About the Poet (from Poets.org):

Born in January, 1891, in Warsaw, Poland, Osip Emilievich Mandelstam was raised in the imperial capital of St. Petersburg, Russia. His father was a prominent leather merchant and his mother a teacher of music. Mandelstam attended the renowned Tenishev School and later studied at the Sorbonne, the University of Heidelberg, and the University of St. Petersburg, though he left off his studies to pursue writing. He published his first collection, Kamen, or Stone (1913), when Russian Symbolism was the dominant persuasion.
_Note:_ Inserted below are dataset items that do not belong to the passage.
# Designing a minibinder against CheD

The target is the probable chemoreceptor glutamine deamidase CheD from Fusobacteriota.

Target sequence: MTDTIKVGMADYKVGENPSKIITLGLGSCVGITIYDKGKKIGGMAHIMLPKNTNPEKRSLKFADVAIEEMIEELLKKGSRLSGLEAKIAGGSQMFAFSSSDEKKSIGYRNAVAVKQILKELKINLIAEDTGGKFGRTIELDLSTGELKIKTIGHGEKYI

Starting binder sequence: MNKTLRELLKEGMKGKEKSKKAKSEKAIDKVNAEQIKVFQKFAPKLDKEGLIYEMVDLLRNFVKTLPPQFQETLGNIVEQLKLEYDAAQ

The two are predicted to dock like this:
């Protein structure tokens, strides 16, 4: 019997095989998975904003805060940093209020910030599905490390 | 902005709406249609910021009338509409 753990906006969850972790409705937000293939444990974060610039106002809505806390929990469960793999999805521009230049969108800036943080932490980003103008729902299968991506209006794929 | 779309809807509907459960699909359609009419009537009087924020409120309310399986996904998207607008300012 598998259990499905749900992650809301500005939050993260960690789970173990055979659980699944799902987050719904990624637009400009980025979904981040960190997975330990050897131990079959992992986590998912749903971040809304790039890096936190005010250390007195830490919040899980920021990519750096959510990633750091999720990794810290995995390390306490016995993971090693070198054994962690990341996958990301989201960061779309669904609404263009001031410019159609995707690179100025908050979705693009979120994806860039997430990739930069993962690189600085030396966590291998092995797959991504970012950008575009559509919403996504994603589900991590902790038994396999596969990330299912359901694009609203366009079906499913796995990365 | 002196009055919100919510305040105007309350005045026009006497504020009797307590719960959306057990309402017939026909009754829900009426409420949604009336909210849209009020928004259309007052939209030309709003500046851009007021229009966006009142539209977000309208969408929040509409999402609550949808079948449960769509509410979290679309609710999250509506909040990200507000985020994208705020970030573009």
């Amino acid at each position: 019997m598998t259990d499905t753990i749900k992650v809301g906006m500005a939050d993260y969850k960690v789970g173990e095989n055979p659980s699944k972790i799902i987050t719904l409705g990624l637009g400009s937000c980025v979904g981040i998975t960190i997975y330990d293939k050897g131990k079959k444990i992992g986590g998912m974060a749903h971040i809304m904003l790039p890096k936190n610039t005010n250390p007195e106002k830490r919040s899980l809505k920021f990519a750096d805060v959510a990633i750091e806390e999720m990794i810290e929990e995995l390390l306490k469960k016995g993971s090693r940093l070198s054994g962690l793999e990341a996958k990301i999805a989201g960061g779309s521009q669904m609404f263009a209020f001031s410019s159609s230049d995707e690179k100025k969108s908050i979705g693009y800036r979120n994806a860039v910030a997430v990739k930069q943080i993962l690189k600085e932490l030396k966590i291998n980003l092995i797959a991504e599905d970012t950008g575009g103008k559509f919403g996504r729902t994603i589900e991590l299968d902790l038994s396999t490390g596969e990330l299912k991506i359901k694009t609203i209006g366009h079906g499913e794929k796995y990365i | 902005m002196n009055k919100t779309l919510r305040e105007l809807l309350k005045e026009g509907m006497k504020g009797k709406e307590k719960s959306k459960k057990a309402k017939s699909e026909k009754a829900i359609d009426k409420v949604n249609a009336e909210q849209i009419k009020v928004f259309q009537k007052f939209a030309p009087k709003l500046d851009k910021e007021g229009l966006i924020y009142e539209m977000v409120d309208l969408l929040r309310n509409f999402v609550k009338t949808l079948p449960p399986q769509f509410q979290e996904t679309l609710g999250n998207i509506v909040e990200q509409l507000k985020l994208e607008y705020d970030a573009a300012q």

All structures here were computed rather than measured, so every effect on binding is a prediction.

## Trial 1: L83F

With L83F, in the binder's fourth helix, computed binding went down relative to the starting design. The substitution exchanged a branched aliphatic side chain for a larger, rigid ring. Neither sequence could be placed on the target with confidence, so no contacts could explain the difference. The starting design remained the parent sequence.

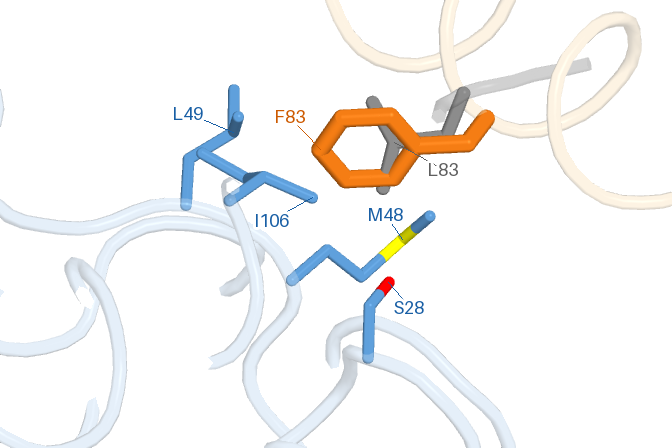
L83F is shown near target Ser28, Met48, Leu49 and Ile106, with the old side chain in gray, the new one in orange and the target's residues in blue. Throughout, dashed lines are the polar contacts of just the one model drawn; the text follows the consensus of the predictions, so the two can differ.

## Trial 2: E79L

The Bolsheviks had begun to exert an ever increasing amount of control over Russian artists, and Mandelstam, though he had initially supported the Revolution, was absolutely unwilling to yield to the political doctrine of a regime that had executed Gumilev in 1921. The poet published three more books in 1928—Poems, a collection of criticism entitled On Poetry, and The Egyptian Stamp, a book of prose—as the state closed in on him. Mandelstam spent his later years in exile, serving sentences for counter-revolutionary activities in various work camps, until his death on December 27, 1938, in the Gulag Archipelago.

About the Translator:

Christian Wiman was born and raised in West Texas. He is the editor of Poetry and the author of three collections of poems, Every Riven Thing, Hard Night, and The Long Home, and one collection of prose, Ambition and Survival: Becoming a Poet.

This is the 16th book for my 2012 Fearless Poetry Exploration Reading Challenge.




This is my 41st book for the 2012 New Authors Challenge.




This is my 10th book for the WWI Reading Challenge.


  1. Now this sounds like a poetry book I should read! I’ll have to borrow this one, especially since it counts for the WWI challenge.

  2. “Ripe with derision” is right up my alley. I adore the cover too.